REQUIREMENT | Look below for the line with "A: It underperforms" and the line with "Asp38Phe near target". Copy exactly those two lines and every line between, but not the pictures.

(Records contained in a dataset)
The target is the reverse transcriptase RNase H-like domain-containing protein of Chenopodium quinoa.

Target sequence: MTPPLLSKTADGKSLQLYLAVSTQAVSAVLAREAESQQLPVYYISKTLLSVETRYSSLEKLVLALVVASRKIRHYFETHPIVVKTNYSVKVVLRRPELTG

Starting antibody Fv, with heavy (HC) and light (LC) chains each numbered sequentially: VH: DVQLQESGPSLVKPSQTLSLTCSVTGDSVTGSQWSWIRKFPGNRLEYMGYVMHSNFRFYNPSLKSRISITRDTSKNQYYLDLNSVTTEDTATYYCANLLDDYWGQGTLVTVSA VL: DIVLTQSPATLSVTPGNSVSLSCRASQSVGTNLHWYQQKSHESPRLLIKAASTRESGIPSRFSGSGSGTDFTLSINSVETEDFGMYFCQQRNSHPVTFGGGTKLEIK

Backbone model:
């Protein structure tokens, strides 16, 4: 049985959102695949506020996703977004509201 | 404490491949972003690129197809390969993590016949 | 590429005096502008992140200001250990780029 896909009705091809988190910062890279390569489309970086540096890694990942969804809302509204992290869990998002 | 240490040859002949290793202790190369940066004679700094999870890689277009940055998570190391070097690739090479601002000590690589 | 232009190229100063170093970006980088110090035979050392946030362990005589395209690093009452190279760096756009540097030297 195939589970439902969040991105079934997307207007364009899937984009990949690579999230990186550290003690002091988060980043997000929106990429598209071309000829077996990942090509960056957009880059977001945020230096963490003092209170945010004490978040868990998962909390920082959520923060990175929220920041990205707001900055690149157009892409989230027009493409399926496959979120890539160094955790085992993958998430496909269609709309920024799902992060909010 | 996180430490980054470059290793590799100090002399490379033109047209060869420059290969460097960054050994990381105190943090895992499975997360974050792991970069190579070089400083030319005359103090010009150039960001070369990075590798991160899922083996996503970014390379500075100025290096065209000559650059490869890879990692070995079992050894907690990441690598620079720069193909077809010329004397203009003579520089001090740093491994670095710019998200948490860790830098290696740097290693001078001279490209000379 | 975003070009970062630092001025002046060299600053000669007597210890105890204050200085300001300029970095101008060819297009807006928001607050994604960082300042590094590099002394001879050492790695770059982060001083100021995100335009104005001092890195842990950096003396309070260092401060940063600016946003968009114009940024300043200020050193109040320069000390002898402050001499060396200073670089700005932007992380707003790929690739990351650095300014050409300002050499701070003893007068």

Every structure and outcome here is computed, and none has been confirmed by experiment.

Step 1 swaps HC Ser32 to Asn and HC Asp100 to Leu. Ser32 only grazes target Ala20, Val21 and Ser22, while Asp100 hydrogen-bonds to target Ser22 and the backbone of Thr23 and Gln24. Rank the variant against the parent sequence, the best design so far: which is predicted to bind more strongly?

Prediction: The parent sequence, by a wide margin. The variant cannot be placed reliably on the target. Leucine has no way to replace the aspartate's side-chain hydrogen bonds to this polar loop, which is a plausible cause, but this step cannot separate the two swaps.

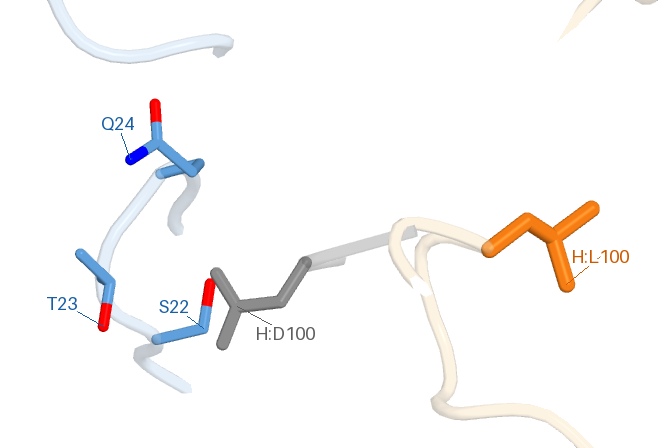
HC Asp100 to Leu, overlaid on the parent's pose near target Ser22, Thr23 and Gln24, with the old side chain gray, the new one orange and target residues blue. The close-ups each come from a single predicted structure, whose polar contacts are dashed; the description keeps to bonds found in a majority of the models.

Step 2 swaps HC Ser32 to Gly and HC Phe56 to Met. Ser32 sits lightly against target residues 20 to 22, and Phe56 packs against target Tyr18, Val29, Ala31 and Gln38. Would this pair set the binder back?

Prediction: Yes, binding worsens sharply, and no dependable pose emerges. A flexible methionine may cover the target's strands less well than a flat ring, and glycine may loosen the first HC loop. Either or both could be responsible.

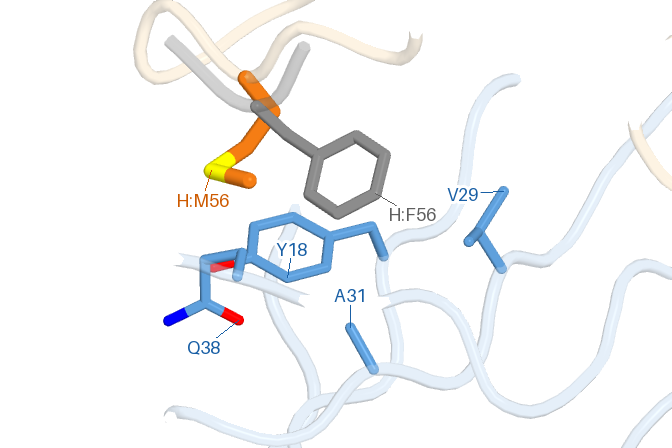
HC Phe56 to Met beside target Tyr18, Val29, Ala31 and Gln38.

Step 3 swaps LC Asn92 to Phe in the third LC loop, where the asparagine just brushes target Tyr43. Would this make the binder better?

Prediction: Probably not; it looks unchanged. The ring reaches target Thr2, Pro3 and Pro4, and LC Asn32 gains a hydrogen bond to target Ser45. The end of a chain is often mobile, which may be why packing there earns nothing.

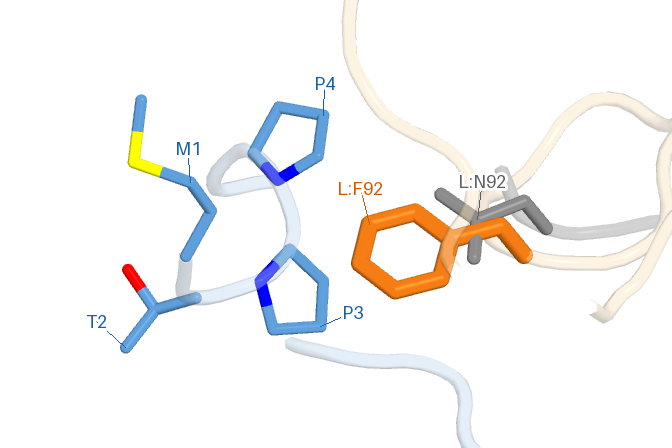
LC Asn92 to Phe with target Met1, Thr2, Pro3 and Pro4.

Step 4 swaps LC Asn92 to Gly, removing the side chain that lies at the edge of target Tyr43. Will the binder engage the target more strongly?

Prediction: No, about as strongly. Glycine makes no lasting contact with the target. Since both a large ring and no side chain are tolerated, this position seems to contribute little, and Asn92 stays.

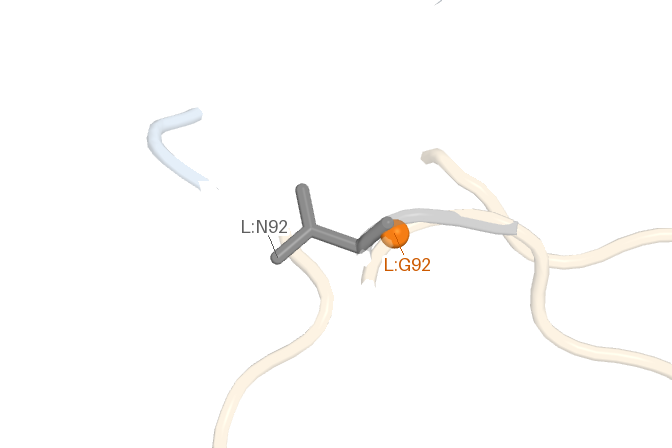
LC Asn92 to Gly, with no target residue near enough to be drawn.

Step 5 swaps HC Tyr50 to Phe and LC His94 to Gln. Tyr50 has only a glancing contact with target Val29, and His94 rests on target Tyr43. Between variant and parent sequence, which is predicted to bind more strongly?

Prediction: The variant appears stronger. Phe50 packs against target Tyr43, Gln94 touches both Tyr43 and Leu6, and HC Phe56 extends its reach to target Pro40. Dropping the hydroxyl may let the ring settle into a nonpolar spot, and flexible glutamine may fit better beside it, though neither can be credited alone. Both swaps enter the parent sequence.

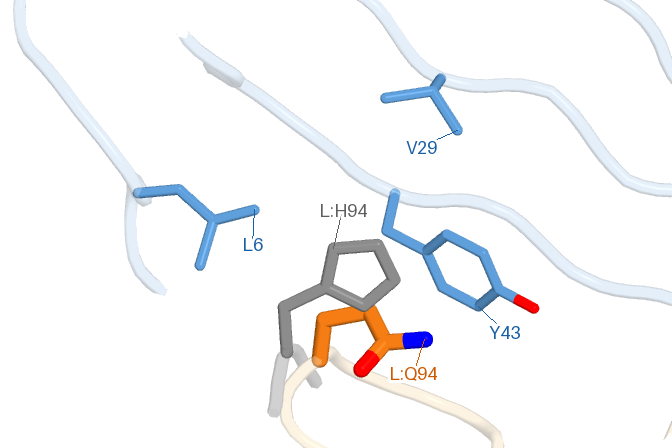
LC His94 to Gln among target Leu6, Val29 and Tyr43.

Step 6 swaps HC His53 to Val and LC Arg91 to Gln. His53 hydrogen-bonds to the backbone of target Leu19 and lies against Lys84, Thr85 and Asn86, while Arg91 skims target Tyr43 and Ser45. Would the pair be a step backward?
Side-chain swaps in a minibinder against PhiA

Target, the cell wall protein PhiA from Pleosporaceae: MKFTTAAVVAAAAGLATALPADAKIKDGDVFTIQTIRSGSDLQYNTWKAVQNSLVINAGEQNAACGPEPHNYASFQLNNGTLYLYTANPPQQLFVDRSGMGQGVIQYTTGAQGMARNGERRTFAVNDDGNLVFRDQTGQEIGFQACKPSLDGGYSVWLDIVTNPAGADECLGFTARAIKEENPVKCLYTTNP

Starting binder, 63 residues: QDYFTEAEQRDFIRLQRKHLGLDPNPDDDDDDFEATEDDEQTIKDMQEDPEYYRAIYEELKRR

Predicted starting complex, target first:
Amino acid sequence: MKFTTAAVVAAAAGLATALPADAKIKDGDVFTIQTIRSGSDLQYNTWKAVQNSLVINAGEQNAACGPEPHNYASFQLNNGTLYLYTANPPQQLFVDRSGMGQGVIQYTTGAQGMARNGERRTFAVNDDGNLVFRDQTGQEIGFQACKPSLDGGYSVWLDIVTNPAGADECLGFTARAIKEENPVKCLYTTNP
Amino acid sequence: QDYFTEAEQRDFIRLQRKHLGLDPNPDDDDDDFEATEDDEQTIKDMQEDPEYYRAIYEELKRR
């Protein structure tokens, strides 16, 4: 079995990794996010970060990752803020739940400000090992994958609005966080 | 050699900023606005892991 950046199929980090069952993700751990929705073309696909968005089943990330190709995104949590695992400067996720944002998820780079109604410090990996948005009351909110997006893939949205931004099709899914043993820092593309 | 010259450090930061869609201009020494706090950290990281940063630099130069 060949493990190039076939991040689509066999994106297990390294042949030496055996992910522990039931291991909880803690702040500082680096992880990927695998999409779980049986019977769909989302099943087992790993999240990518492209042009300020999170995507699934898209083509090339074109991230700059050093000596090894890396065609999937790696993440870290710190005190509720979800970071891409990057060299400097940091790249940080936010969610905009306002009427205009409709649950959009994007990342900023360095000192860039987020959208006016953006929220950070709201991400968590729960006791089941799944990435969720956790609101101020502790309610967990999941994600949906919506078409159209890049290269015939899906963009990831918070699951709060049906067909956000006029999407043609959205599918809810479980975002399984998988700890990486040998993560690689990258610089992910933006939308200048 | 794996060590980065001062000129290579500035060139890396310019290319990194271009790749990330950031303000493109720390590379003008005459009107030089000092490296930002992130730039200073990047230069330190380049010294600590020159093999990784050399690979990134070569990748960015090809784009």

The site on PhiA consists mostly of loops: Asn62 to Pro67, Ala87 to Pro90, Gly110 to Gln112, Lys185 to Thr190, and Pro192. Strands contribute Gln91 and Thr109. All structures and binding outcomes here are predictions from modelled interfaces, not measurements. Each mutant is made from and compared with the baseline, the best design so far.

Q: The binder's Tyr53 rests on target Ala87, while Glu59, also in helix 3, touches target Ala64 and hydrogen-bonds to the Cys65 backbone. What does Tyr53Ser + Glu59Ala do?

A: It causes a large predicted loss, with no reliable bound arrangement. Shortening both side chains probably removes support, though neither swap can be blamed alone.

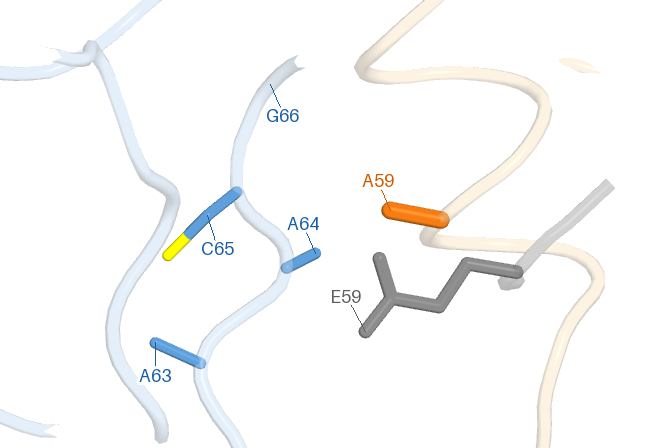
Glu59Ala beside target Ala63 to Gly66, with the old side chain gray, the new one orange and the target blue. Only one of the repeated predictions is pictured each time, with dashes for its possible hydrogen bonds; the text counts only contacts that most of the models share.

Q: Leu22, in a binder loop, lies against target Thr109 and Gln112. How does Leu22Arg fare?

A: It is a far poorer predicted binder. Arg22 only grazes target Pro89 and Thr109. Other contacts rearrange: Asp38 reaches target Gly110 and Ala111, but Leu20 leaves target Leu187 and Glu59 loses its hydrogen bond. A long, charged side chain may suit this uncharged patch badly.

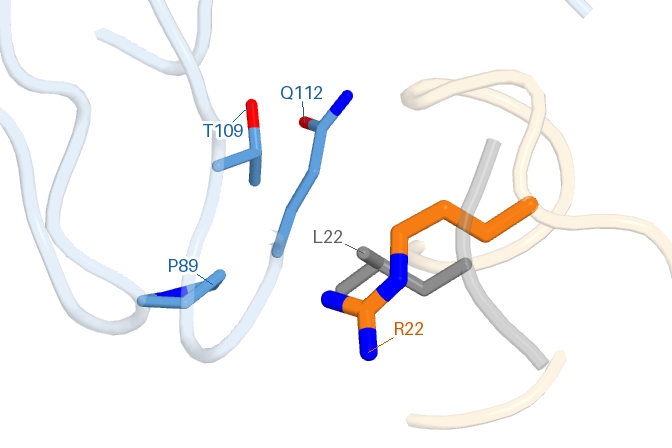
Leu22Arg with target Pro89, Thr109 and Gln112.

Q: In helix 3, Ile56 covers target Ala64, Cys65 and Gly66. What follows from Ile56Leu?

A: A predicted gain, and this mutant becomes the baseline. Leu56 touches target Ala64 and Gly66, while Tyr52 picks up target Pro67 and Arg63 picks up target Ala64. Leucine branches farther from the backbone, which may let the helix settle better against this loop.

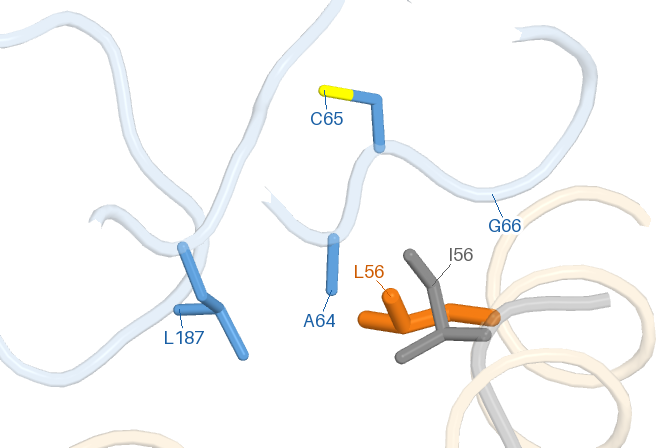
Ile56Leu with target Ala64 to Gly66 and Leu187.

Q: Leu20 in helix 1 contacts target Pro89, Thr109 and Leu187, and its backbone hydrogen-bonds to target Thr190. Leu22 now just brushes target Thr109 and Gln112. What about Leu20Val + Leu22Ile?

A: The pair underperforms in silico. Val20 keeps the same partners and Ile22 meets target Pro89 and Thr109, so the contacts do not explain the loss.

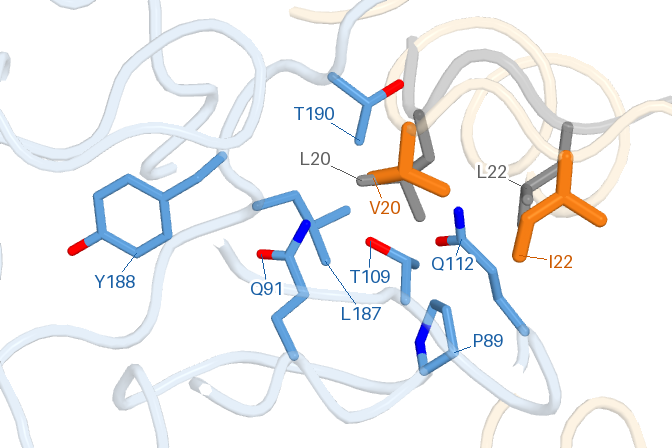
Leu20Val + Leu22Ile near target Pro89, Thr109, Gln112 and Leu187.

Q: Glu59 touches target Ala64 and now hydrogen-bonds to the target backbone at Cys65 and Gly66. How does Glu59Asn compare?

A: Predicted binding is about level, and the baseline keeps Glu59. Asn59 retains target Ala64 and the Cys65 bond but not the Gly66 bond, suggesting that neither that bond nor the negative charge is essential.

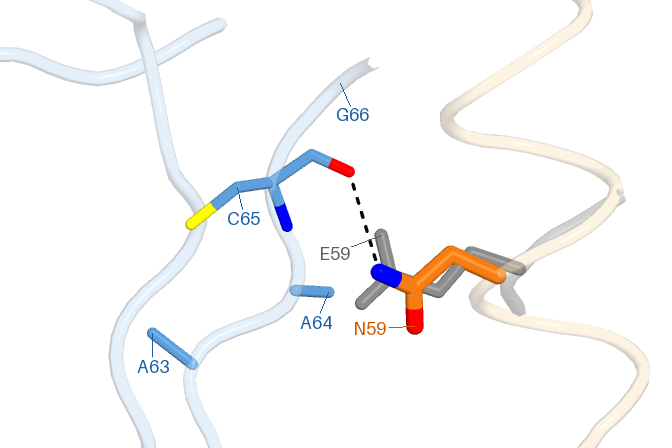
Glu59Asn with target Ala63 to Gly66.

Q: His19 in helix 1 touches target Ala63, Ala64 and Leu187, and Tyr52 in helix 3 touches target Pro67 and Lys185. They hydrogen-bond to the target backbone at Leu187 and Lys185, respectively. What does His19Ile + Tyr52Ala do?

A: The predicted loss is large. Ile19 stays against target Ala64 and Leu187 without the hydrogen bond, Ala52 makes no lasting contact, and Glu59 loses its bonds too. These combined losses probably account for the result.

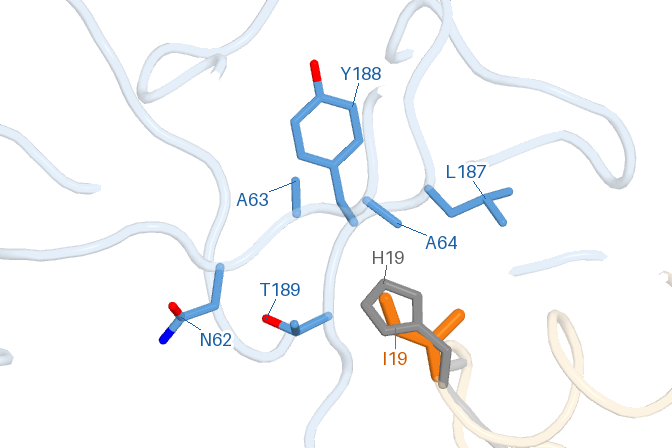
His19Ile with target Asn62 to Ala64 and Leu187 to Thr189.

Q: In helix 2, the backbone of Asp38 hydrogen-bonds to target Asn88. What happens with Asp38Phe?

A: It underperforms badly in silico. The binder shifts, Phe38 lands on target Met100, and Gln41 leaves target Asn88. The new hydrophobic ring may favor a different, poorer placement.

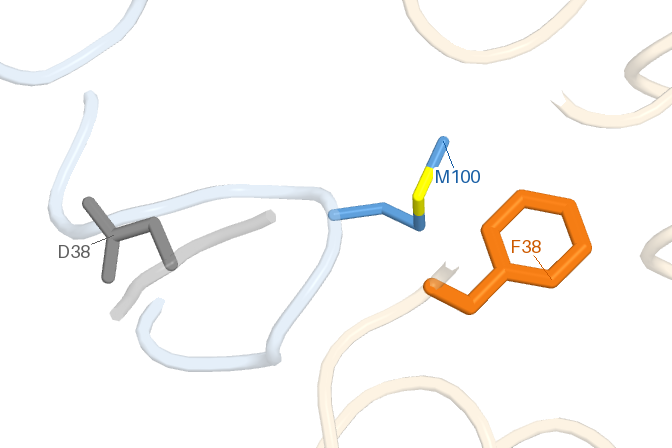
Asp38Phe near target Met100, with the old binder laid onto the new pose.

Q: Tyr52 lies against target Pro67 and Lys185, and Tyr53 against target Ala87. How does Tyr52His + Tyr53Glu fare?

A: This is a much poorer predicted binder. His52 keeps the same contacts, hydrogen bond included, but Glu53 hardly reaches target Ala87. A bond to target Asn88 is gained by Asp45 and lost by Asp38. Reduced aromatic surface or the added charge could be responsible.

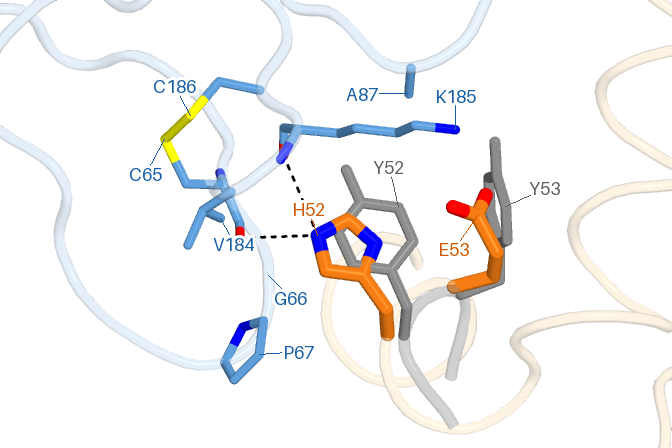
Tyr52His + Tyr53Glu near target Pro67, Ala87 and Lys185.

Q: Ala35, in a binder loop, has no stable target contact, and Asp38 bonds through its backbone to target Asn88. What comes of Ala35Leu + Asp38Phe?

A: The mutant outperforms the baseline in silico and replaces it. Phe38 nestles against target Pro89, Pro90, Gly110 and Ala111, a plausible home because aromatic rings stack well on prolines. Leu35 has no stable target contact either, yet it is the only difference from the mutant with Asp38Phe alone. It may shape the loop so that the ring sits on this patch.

RESPONSE FOR THIS EXERCISE |
A: It underperforms badly in silico. The binder shifts, Phe38 lands on target Met100, and Gln41 leaves target Asn88. The new hydrophobic ring may favor a different, poorer placement.

Asp38Phe near target Met100, with the old binder laid onto the new pose.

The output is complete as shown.